Figure 3: The figure showed dynamic LVOT obstruction by SAM with LVOT gradient over 80 mmHg.

Discussion

Athletes who perform regular high-intensity cardio training develop a series of electrical and structural cardiac adaptations that occur functionally to improve athletic performance. About one-fifth of athletes younger than 35 show a major LV wall thickness compared to sedentary individuals. There most of them do not develop LV thickening greater than 12 mm.

However, only a small percentage of athletes develop LV parietal thickness of 13–16 mm, which overlaps with aspects of morphologically mild HCM. Unfortunately, HCM is traditionally seen as the most common condition responsible for sudden cardiac death (SCD) in athletes [9, 10].

Studies have also revealed a strong male preponderance for SCD, particularly in African-American athletes competing in sports such as soccer and basketball, both characterized by rapid, violent, and sudden high cardiac output and muscle overload, with a sudden increase in activity adrenergic [11].

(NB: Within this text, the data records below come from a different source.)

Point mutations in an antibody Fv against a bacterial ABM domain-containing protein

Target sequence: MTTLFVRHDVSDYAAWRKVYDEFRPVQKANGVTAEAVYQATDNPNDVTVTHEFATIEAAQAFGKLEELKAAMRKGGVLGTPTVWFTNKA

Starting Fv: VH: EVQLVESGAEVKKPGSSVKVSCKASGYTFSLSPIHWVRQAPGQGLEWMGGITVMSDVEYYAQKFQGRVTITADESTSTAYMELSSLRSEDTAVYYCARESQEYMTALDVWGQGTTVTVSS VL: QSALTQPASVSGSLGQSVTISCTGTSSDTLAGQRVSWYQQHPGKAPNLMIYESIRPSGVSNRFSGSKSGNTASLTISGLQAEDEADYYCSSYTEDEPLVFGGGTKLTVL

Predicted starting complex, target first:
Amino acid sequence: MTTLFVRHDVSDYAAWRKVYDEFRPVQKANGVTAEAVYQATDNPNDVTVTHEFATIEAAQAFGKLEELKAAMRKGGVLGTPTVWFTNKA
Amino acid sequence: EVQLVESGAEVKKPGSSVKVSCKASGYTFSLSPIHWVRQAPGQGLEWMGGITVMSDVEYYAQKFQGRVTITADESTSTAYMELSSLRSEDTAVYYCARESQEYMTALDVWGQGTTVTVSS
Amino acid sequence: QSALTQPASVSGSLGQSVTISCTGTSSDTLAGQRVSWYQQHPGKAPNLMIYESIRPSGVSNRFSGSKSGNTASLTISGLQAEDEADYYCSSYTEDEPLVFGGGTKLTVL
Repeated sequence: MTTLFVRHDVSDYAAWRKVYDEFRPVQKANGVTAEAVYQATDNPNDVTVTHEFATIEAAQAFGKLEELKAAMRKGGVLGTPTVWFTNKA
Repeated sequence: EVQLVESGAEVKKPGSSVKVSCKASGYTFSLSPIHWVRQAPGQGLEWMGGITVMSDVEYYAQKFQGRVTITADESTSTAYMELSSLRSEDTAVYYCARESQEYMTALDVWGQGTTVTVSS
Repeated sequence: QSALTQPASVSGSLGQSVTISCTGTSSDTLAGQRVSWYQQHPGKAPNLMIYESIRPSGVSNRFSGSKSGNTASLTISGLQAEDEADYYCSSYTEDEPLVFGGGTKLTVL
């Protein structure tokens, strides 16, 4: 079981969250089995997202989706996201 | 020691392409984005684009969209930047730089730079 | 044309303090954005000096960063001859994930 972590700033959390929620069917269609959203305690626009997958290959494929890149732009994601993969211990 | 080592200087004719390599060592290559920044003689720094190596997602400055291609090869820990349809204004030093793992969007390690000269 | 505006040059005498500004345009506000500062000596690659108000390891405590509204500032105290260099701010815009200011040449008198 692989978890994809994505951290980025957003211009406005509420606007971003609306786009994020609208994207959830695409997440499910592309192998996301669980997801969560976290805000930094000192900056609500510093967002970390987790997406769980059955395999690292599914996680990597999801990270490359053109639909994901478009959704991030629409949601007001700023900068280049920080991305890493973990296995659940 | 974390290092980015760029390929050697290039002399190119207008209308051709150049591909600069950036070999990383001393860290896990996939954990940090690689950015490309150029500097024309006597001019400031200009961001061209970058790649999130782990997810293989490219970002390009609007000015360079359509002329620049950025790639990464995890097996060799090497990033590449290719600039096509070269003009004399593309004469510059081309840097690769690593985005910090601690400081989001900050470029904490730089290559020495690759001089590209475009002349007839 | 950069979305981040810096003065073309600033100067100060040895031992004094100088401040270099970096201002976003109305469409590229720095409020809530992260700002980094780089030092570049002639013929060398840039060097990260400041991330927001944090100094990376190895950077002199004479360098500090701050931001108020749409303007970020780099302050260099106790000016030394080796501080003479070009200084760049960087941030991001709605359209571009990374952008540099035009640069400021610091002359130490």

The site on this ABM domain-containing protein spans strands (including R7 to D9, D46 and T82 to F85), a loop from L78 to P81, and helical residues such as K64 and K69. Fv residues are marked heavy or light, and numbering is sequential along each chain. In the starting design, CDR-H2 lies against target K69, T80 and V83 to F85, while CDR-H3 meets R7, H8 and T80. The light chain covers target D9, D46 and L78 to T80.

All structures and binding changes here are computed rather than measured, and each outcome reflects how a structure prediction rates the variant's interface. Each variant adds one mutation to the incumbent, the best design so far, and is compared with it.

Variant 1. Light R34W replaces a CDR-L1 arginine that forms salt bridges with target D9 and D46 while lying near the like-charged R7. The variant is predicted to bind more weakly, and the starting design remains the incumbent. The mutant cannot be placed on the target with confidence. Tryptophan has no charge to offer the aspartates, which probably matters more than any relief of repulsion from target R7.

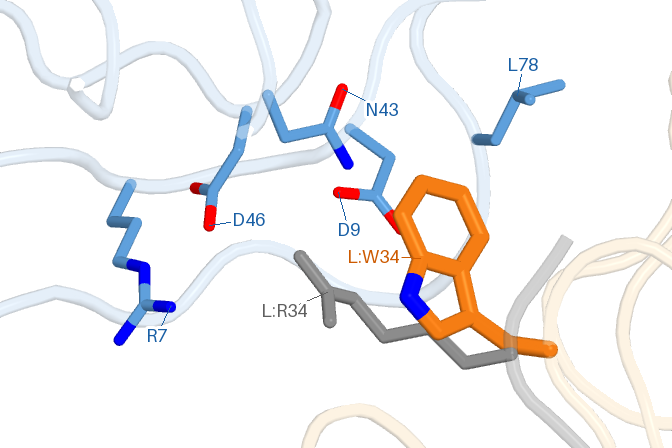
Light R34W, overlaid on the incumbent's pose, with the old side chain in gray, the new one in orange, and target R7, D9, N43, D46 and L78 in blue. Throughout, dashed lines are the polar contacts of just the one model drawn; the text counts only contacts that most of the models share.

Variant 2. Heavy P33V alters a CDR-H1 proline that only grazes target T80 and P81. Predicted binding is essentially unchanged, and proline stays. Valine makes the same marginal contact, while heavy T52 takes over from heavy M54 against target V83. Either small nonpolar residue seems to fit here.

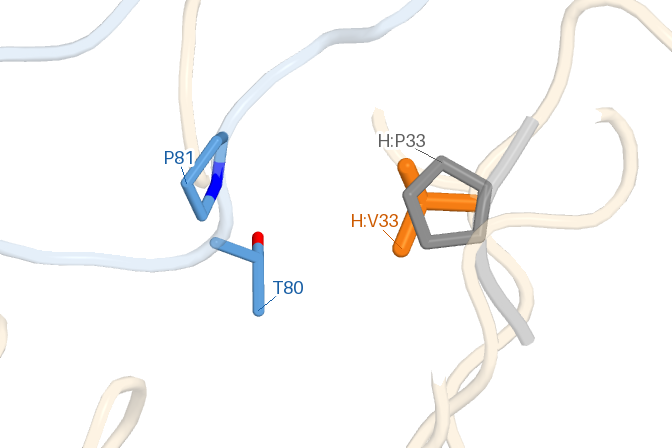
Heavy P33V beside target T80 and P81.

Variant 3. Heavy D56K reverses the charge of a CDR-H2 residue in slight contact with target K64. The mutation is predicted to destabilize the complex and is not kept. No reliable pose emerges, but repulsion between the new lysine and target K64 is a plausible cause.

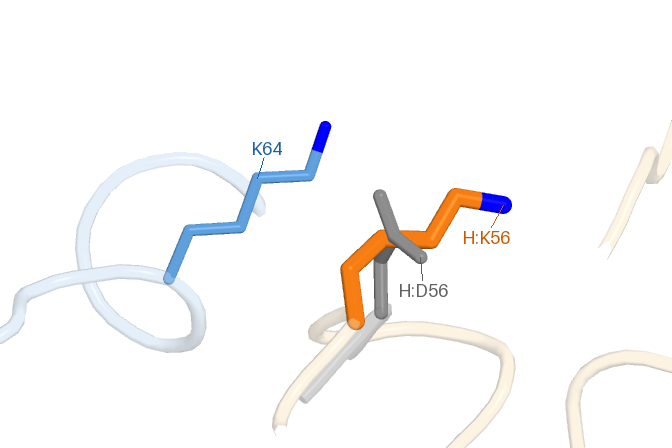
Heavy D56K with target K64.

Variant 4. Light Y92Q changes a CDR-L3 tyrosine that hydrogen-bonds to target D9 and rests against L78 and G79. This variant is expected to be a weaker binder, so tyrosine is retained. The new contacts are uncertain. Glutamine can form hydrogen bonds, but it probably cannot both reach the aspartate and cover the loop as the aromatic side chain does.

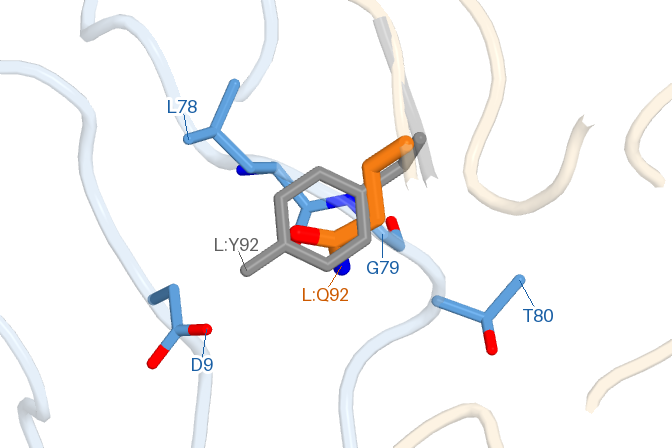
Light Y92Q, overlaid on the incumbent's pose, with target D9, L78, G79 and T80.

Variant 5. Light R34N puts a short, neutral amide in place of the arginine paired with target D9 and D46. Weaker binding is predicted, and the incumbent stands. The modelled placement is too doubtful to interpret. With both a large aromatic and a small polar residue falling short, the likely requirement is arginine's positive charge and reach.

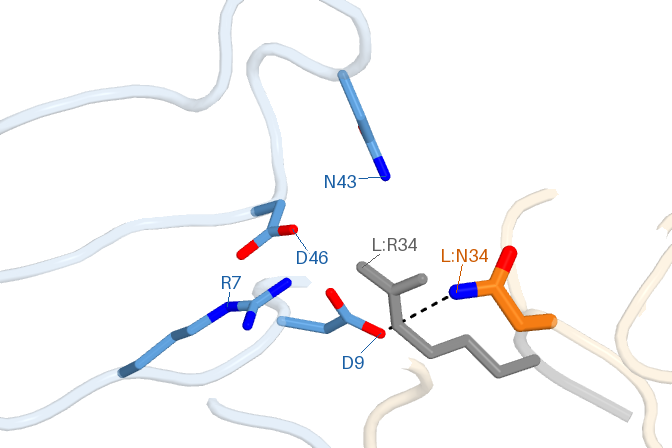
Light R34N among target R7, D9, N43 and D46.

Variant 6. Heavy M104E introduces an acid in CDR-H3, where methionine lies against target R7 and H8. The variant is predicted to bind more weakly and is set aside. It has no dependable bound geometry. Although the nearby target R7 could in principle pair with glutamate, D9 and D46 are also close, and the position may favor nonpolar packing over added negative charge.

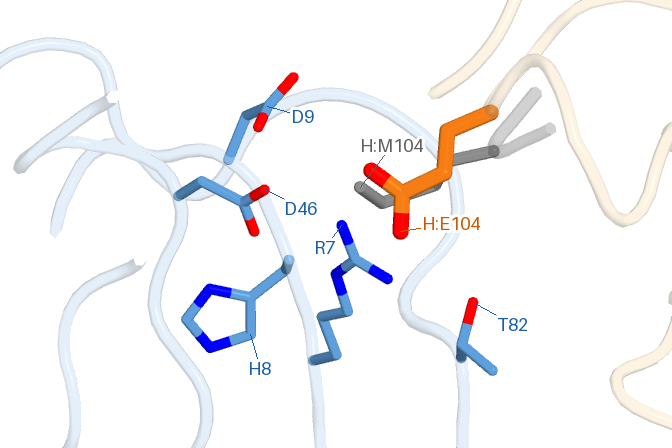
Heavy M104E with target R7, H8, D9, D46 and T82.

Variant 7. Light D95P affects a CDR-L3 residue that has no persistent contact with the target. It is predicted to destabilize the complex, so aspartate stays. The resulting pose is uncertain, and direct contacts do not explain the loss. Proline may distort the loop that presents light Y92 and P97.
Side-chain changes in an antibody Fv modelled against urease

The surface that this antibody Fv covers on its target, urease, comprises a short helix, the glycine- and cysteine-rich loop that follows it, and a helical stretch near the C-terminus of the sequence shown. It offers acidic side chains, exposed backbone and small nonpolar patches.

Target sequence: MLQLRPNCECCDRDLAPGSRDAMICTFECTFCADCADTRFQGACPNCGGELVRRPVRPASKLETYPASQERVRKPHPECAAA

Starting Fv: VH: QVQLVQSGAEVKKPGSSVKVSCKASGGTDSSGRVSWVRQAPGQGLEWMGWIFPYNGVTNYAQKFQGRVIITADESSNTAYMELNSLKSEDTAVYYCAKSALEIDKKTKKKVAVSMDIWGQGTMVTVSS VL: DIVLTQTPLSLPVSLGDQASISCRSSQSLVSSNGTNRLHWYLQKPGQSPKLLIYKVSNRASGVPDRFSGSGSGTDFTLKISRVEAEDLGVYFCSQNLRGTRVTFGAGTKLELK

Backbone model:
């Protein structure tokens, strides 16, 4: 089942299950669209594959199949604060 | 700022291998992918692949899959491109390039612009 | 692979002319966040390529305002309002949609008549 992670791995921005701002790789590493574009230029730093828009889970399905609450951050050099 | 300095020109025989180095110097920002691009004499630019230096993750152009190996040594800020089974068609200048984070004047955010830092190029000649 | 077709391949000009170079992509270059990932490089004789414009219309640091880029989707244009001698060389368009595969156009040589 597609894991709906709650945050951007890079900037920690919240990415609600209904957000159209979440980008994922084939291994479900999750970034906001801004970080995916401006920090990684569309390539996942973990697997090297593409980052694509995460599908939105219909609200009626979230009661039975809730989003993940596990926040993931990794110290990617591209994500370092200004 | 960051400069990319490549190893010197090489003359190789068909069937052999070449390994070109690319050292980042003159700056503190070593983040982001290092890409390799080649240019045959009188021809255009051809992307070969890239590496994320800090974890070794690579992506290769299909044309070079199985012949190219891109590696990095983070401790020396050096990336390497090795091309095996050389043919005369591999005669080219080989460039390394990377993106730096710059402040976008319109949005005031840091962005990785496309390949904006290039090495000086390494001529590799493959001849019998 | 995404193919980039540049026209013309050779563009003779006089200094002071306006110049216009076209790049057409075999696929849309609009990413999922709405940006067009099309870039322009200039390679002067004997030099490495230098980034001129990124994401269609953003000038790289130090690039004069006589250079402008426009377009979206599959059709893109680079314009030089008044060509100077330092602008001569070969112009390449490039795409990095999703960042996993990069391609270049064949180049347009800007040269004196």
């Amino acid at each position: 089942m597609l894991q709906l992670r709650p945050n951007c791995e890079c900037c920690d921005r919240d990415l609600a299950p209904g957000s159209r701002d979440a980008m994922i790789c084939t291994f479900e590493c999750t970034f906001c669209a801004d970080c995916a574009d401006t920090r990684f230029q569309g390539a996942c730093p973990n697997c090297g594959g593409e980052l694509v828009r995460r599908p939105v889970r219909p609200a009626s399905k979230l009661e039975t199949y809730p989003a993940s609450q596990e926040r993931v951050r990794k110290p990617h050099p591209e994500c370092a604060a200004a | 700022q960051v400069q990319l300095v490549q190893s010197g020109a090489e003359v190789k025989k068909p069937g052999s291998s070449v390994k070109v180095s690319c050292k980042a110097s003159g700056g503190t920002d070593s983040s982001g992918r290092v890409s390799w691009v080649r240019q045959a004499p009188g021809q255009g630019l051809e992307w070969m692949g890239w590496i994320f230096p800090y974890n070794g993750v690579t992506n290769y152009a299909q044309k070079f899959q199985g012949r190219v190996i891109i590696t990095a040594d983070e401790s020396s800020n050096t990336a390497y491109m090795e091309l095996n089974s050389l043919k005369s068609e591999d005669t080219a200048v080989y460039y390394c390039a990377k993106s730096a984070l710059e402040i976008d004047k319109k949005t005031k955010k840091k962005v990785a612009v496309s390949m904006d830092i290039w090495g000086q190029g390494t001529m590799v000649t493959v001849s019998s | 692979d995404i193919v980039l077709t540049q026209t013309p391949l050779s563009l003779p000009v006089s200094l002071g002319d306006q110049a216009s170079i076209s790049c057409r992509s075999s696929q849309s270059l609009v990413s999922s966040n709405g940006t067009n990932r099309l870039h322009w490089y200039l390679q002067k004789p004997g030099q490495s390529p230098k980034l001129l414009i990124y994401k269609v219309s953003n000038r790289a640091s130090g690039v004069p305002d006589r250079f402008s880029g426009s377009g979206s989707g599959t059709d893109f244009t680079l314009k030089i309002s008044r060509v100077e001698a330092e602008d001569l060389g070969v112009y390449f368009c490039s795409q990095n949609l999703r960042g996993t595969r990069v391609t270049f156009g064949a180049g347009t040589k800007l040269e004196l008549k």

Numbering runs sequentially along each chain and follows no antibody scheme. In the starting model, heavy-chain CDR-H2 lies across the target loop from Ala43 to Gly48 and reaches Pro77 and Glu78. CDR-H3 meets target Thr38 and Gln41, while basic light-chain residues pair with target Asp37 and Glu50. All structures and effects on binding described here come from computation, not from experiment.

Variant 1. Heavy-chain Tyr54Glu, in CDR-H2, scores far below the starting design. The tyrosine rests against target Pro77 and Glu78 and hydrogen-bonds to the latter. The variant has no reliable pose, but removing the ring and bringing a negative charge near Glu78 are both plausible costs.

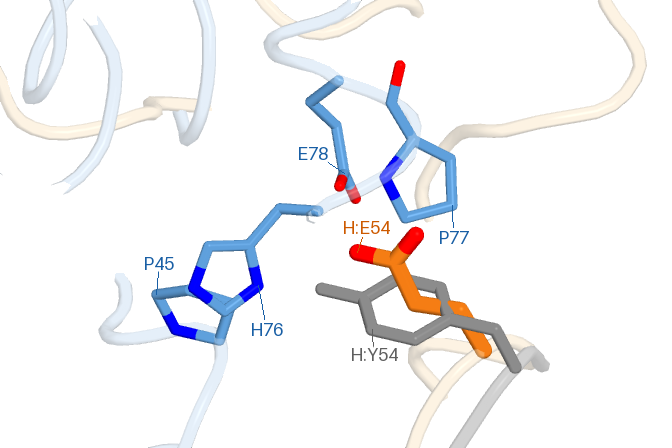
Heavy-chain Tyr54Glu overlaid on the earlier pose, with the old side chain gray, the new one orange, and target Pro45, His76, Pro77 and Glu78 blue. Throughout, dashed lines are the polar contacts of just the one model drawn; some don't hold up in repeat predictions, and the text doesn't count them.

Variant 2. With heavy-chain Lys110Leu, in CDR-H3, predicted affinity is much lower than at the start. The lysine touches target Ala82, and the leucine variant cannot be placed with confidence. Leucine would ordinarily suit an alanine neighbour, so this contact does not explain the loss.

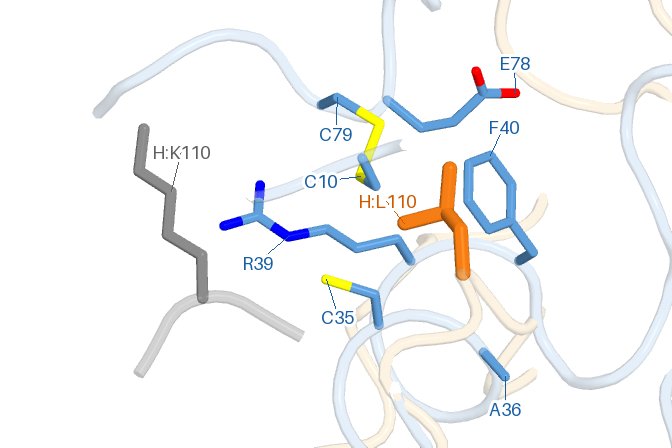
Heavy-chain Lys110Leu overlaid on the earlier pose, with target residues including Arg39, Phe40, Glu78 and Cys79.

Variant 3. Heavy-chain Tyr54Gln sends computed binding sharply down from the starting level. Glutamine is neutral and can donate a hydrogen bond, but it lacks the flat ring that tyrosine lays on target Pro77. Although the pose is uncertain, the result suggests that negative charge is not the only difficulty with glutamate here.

Unfortunately, over 80% of affected individuals are asymptomatic prior to SCD, which often occurs during or after exercise. Screening ECG is the first tool to detect CMI in athletes. Actually, T-wave inversion (TWI) abnormality is considered the hallmark of HCM and is observed in more than 75% of athletes with HCM, according to a recent study [12] even compared to sedentary subjects with HCM. Furthermore, ST-segment depression was observed in more than half of the athletes with HCM, and a quarter of them had pathological Q waves. In more than half of the athletes with HCM, an attenuation or decrease in the pressor response during exercise can be observed, the plausible mechanisms of which are abnormal vascular tone, small vessel ischemia, and/or subaortic exercise obstruction [13]. A normal ECG does not exclude the presence of HCM but can suggest a mild manifestation of the disease. Even though CMR ability in the assessment of HCM is improving [14], especially for intramyocardial fibrous tissue or scar detection using delayed enhancement imaging, echocardiography remains the principal tool for the diagnosis and morphological characterization of HCM.

Conclusion

This case report confirms that HCM reduces the fitness of even an amateur athlete suffering from HCM, resulting in a physical limitation in practicing high-intensity sports. Despite the clinical difficulty and paucisymptomaticity of the present case, the multiple evidence of impaired diastolic function, reduced LV cavity size, dynamic obstruction of the LV outflow tract, and coronary microvascular insufficiency caused by reduced subendocardial flow due to reduced stroke volume during exercise with low peak oxygen consumption, made the difference. Differentiating physiological LVH from morphologically mild but pathological thickness due to HCM in the athlete is particularly challenging, so the clinical process must utilize a whole range of clinical tools to direct the keen mind of a willing physician to make the correct diagnosis.

Acknowledgment

I would like to thank Dr. Andrea Barbieri for his great support.